*** The input ***

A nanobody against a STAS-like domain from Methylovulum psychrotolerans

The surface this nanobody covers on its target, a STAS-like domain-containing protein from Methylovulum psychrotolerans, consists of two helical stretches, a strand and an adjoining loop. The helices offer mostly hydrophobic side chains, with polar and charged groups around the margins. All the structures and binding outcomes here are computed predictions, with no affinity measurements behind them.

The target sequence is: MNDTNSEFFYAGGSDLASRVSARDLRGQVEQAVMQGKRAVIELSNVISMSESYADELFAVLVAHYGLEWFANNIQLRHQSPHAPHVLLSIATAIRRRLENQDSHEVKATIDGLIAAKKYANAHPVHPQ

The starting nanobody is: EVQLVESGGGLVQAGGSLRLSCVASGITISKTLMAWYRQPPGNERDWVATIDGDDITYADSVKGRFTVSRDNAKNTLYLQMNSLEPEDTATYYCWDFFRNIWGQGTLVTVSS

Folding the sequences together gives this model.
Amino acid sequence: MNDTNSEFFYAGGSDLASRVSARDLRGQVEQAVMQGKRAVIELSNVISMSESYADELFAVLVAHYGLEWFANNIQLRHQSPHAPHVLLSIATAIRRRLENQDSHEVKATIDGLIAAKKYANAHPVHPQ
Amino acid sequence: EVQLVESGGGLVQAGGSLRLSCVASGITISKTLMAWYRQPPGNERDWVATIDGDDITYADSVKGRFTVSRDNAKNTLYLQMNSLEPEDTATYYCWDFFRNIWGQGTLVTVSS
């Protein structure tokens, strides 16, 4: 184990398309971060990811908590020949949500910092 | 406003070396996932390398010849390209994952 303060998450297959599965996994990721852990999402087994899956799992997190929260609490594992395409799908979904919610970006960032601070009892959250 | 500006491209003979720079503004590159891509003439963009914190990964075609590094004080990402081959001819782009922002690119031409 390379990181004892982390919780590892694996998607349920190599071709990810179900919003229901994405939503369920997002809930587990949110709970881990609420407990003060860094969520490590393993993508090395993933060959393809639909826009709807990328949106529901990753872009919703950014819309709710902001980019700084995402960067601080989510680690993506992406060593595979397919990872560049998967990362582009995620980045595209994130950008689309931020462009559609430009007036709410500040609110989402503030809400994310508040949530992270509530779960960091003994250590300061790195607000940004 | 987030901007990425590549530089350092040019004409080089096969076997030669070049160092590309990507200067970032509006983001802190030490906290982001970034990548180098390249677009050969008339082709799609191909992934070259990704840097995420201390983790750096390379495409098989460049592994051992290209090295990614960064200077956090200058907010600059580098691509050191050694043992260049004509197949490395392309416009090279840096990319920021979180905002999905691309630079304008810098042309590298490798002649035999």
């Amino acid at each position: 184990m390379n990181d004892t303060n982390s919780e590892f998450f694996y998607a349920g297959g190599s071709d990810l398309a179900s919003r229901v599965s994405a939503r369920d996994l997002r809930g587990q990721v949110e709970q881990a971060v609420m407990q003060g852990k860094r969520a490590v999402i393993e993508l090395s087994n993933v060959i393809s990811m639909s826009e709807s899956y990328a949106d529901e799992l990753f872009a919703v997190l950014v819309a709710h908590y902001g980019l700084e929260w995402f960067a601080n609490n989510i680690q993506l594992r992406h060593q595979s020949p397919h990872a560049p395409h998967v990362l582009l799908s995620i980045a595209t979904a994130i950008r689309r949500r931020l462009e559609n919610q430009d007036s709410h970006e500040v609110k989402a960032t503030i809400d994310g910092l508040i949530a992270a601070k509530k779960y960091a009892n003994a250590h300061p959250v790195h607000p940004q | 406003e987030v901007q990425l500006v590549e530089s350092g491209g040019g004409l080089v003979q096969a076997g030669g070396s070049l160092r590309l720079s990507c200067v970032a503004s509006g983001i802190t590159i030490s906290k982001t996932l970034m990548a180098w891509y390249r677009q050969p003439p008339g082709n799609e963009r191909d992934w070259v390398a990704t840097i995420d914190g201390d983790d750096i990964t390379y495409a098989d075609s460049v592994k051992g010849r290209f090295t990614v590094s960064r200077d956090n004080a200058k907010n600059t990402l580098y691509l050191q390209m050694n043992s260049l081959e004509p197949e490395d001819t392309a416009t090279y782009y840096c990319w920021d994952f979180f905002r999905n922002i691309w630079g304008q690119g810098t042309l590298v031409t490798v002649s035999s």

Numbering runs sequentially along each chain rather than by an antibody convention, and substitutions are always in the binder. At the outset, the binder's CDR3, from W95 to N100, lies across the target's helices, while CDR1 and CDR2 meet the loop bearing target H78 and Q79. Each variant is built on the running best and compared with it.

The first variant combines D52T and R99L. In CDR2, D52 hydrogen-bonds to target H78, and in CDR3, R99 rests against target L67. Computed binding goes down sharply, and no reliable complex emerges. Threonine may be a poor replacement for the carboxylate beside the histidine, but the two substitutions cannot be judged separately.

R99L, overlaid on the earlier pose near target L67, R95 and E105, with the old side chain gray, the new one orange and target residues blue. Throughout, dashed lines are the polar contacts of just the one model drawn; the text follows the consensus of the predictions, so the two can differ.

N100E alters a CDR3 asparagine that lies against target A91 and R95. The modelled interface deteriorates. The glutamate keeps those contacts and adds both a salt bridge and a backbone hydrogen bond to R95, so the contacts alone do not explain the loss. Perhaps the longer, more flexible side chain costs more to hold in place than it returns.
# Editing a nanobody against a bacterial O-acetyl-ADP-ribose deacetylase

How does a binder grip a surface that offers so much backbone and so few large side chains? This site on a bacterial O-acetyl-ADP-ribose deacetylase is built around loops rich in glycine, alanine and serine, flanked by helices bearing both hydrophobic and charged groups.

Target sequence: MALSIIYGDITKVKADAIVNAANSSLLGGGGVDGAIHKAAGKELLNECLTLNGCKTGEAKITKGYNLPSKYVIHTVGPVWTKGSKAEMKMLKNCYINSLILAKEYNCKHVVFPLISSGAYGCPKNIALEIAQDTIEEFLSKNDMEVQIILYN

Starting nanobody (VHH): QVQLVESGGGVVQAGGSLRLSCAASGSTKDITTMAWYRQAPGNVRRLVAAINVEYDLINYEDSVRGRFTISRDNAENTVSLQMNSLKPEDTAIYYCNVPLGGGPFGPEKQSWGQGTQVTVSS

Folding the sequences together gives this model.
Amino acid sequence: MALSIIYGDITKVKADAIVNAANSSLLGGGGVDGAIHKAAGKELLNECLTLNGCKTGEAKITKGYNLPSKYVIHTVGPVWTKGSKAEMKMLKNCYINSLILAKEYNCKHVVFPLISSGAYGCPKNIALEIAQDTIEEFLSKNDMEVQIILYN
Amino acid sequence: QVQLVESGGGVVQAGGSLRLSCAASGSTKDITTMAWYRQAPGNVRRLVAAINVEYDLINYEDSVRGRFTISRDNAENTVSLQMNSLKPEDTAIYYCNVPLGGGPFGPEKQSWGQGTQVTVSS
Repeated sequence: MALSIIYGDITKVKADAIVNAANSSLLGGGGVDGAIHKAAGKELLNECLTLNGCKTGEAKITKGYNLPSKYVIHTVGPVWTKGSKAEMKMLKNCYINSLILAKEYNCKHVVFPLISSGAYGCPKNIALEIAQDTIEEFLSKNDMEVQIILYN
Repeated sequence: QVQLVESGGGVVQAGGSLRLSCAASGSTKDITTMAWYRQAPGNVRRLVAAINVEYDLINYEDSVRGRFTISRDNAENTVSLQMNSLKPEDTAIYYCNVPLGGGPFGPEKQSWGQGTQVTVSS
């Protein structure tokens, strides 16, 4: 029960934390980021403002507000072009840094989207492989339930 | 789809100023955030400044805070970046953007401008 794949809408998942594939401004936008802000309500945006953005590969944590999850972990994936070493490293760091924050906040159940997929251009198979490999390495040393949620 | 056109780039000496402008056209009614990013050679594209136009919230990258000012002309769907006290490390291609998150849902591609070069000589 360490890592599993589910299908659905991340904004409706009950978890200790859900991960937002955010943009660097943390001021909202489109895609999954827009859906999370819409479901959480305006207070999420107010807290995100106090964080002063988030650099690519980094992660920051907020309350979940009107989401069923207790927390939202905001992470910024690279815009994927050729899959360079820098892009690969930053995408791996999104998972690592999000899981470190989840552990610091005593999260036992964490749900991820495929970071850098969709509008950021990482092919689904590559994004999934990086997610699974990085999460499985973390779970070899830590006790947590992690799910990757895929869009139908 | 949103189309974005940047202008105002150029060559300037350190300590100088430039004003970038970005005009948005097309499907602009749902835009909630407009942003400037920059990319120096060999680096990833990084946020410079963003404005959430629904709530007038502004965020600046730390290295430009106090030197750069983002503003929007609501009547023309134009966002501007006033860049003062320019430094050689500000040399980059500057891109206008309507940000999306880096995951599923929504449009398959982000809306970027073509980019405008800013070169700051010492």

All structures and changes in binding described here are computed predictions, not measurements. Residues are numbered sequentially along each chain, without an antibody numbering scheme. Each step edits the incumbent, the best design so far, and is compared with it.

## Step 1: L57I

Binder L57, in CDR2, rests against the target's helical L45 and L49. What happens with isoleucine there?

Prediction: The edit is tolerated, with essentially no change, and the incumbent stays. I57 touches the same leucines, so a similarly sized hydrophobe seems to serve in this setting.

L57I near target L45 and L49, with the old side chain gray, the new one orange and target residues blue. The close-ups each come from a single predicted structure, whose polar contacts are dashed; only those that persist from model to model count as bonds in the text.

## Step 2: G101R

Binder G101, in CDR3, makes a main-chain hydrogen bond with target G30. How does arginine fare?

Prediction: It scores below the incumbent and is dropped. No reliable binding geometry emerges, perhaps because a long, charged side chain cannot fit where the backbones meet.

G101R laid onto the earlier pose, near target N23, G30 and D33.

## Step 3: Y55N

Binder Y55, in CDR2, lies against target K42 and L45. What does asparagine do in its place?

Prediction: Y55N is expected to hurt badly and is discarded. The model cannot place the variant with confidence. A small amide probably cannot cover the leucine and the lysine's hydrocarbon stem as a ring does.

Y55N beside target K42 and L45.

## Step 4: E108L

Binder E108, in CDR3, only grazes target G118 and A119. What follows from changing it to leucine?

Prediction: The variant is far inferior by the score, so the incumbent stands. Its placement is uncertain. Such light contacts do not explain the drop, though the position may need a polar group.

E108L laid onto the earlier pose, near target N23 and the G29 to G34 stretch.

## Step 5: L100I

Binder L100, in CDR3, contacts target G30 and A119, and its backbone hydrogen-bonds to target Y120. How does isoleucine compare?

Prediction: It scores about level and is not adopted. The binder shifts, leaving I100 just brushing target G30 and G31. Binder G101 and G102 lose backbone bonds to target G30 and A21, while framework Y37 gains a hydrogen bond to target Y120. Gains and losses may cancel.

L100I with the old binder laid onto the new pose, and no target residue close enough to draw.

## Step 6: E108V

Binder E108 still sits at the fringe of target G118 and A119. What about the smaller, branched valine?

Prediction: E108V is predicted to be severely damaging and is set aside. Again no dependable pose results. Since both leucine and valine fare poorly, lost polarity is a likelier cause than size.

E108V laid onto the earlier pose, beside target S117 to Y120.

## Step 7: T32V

*** End of The input ***

▶ **To do**
Pull each line holding "orange" out of the listing.

▶ **Answer to the exercise**
R99L, overlaid on the earlier pose near target L67, R95 and E105, with the old side chain gray, the new one orange and target residues blue. Throughout, dashed lines are the polar contacts of just the one model drawn; the text follows the consensus of the predictions, so the two can differ.
L57I near target L45 and L49, with the old side chain gray, the new one orange and target residues blue. The close-ups each come from a single predicted structure, whose polar contacts are dashed; only those that persist from model to model count as bonds in the text.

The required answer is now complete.